Her songs are structurally impressive but they've lost all of their delirious passion. Somewhere in between is the Tori Amos who recorded From the Choirgirl Hotel — the rock goddess, the band leader, the chanteuse drill sergeant who wailed out songs like . All three are hot, but the choirgirl was immortal. Either way, she's got the locks, she's got the gams, and God knows she's got the pipes. Of course, now that every boy in Williamsburg has a perpetual Jenny- boner, it's harder to stake a (fantasy) claim for her love. Sex Dating In Calumet Minnesota.
Get out of the way, Elvis Costello Glasses! You too, Vintage T- Shirt! Considering they'd been together for a significant portion of their lives (and were on the verge of breaking up), S- K — and Brownstein in particular — performed with staggering energy and exuberance.
Whether it was her onstage grin or simply the quality (and quantity) of her guitar solos, any bonehead in the audience could tell that Brownstein really liked being in a rock band. Which is, surprisingly, a rare and endearing quality. Whether helming Portishead's sporadic masterpieces or her own solo albums, Ms. Gibbons' siren song makes soul- crushing existential despair positively swoon- worthy. When Beth is on the mic, that monkey on your back is giving you shiatsu. But she deserves both. With a stage presence for the ages, Joplin made it clear to her fans that the sexy needn't always be the beautiful.

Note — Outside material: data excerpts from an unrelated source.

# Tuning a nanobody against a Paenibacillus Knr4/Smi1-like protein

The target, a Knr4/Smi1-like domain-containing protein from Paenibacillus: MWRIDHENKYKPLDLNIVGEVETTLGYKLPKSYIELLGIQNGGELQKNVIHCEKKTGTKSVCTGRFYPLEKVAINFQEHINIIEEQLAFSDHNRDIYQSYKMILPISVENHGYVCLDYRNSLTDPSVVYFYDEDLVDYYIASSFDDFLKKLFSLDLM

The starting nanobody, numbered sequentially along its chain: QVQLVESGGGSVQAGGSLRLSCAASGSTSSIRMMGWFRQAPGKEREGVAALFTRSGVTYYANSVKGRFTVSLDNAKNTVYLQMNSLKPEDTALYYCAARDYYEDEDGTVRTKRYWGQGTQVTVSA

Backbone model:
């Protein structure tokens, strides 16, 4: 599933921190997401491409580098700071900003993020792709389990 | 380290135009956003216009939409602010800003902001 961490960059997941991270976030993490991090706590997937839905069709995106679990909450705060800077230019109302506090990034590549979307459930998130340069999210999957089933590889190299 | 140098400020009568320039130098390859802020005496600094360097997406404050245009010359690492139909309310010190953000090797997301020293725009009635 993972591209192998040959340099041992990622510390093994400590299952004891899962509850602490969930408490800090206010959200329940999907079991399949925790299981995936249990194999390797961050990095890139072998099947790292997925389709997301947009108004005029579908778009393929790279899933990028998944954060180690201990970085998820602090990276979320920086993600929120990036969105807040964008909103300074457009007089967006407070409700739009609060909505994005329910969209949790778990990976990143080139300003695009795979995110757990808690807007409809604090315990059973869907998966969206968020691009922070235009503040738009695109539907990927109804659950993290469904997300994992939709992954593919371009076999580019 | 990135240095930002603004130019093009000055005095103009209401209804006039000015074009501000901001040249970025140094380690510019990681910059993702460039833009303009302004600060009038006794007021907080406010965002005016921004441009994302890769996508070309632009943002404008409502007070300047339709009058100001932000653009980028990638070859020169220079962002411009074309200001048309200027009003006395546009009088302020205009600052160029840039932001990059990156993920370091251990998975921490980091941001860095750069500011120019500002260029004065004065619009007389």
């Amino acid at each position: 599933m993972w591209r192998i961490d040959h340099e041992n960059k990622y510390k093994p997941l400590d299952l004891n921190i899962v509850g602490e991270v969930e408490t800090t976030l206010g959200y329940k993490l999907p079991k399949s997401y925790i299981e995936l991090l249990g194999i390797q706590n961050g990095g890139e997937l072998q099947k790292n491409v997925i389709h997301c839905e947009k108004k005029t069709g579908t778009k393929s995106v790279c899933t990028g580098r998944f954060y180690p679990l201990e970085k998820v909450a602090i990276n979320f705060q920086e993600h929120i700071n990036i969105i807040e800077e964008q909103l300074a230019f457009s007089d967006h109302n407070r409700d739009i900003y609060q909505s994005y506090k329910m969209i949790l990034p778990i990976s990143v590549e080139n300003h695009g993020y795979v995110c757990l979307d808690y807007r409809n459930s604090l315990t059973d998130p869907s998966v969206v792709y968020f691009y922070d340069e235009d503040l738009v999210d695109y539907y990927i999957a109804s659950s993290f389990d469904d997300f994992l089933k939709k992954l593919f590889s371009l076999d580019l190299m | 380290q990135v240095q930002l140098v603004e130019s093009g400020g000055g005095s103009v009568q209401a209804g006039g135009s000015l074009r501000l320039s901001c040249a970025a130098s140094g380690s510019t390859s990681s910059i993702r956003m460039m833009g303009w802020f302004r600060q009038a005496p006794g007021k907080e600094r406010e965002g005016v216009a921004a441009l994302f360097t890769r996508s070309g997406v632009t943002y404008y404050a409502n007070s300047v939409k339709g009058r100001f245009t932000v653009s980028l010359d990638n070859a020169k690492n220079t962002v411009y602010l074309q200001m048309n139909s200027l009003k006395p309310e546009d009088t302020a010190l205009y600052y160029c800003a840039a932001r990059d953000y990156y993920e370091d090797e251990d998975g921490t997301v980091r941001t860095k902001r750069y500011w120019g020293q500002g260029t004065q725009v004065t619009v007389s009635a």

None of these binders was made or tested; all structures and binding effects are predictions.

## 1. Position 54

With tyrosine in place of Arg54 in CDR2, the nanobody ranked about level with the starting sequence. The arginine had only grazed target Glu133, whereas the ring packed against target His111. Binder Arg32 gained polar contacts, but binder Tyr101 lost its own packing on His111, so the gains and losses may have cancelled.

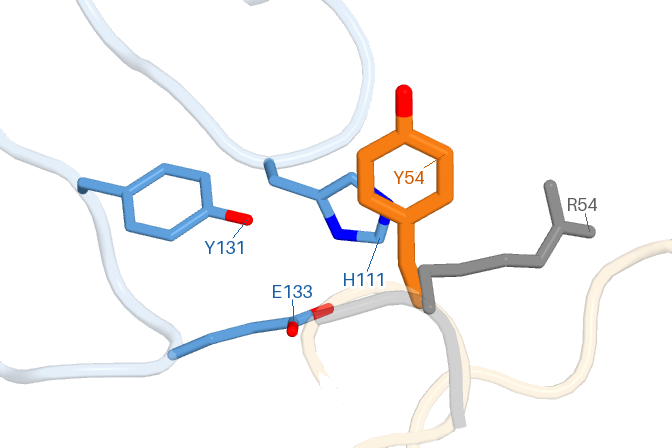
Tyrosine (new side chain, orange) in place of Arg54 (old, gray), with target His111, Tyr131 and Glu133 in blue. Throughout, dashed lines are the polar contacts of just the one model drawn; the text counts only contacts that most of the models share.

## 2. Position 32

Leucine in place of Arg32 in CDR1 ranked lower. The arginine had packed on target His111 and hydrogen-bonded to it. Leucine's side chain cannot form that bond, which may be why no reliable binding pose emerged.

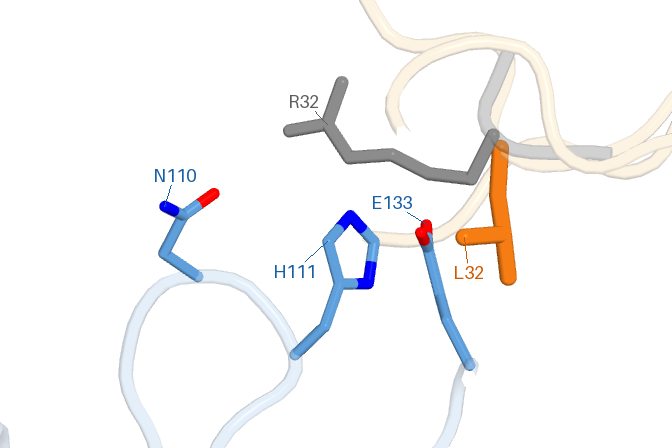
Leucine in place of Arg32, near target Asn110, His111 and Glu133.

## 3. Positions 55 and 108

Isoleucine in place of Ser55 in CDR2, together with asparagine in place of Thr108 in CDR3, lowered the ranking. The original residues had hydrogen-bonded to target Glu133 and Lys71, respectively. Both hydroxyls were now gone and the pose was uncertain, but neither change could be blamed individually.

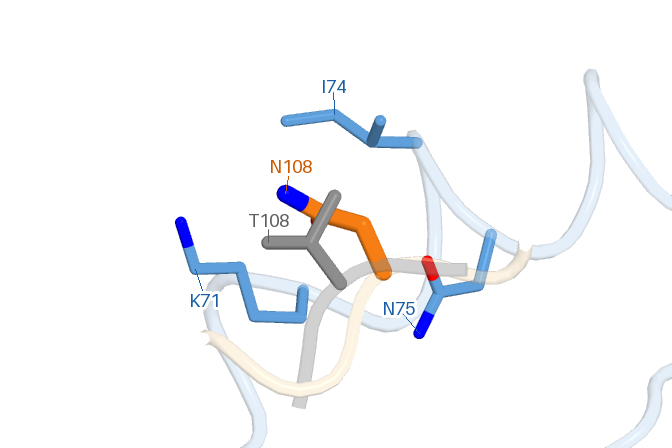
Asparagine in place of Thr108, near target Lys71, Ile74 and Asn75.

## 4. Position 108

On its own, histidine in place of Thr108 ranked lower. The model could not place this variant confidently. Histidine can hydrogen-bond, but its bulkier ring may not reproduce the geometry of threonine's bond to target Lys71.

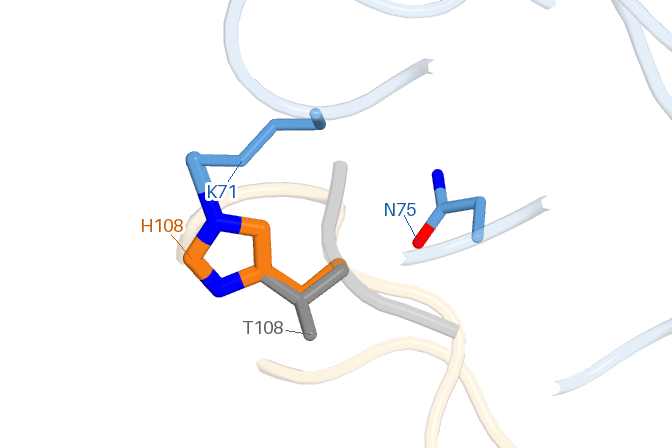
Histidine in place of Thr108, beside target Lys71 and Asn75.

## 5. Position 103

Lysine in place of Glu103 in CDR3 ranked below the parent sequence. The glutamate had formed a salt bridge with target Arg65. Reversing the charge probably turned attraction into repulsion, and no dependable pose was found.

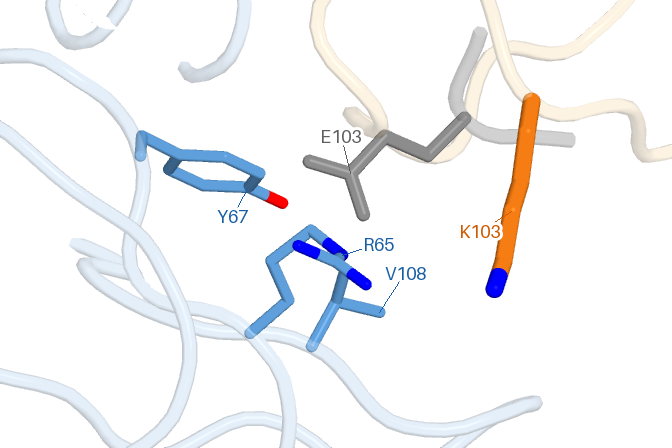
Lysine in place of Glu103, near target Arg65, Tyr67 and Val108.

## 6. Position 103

Sure, the Eurhythmics songstress' femdrogynous hotness may lend itself to comparisons, but when she opens her mouth, there's no mistaking. Where did a nice girl from Aberdeen get a set of pipes like that? It evokes spangled jump suits and the gaudy cowboy- hat- plus- American- Idol- hair CMT awards. The place, the physical land that word should conjure, is a different matter all together. Country should make you think of long nights on the porch, playing guitar, and listening to Neko Case's voice, the aural analogue of a literal roll in the hay. Forget her comparatively sexless work with the New Pornographers.
It's the auburn- haired siren of Fox Confessor Brings the Flood and Middle Cyclone that you need to watch out for. She also personifies the sexiness of the . Someday, kid, you could be that roadie. From her days as a spastic, drunken, Iggy- like screamer convulsing across the stages of punk- rock dives and showering audiences with beer, to her pop- star phase, navigating much larger stages like a ballerina bunny with all the grace of a bulldozer, Ms. O has embodied sensual schizophrenia.

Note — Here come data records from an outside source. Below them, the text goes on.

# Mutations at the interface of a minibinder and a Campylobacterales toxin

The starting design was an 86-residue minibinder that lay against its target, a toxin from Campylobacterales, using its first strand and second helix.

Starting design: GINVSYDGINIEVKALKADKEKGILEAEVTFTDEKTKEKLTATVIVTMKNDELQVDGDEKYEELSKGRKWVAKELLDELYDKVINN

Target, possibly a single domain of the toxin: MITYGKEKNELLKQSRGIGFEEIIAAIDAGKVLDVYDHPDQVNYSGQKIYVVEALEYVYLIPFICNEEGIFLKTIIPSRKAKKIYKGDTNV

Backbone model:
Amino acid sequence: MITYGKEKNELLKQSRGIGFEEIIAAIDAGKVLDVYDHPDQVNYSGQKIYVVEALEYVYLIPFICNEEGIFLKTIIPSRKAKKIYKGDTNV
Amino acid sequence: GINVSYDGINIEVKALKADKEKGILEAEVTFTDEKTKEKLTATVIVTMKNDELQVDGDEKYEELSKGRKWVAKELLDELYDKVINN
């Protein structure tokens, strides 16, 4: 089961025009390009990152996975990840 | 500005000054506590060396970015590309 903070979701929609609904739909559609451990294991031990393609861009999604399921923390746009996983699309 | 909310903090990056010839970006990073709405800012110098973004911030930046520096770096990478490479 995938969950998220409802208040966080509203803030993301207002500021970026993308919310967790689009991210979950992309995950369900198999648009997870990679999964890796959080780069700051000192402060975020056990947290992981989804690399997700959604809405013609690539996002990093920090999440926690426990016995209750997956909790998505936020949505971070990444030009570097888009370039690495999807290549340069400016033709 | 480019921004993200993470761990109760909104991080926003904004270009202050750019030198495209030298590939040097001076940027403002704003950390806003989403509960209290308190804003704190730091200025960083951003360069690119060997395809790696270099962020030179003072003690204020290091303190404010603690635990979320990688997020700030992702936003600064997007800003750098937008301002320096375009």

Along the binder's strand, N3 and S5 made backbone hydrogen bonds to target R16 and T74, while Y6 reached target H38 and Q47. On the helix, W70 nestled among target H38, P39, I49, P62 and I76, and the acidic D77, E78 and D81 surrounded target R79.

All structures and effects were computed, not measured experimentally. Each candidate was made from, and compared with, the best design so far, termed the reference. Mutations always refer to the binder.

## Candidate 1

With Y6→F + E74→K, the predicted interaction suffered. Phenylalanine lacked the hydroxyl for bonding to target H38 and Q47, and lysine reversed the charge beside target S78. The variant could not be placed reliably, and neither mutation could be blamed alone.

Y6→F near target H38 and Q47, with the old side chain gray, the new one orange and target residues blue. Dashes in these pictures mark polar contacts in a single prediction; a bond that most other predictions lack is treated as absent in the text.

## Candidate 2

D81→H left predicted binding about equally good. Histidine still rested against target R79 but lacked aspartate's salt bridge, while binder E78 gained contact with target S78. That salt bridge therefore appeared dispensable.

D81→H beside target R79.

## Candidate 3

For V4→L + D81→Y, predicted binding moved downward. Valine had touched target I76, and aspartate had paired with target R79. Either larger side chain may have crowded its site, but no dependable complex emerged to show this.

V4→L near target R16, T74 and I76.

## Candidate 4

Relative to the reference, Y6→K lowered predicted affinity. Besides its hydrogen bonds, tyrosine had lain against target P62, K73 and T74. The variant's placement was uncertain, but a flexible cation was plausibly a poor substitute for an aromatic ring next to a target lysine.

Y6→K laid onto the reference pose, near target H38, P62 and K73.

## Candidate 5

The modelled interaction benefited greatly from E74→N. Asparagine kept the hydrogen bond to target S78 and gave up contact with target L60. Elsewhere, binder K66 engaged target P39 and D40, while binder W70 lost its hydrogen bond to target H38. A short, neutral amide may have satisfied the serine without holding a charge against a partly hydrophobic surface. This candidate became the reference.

The mother of reinvention. The fountain of blood in the shape of a girl. The funny little lady in the swan dress. The girlfriend of Cremaster.
The bride of Space Ghost. The unlikeliest Wu- Tang Clan reserve member.
The Republic of Iceland's unofficial ambassador. And — lest we not forget — The Sugarcubes' belle dame sans normalit. Whatever otherworldly persona Ms.
Gwen Stefani's willingness to legally bind herself to Gavin Rosdale doesn't diminish the sexiness at her core. There's actually a traceable rise to her allure.
During No Doubt's formative days, she literally was just a girl, interchangeable with any adorable punk chick hanging out at some Anaheim skate park. Tragic Kingdom saw her morph into a pop- rock poster girl and that kick started her ascension; watch those videos for . But it wasn't until lead Rock Steady single . No Doubt's pop- to- dub transformation finally gave the honey in her voice just the right amount of bitterness. Though she played muse for Bob Dylan, Jim Morrison, Iggy Pop and the Rolling Stones, her collaborations with the Velvet Undergound cemented her place in history.
She'd managed to kick her heroin habit just before she died in a motorcycle crash. Those baby- doll eyes and that velvet voice will always make you breathe a little heavier. Do not argue with us. We know who does and does not look good in jeans and Chrissie Hynde is the reigning deity of looking good in jeans.
It is convenient that she also rocks hard.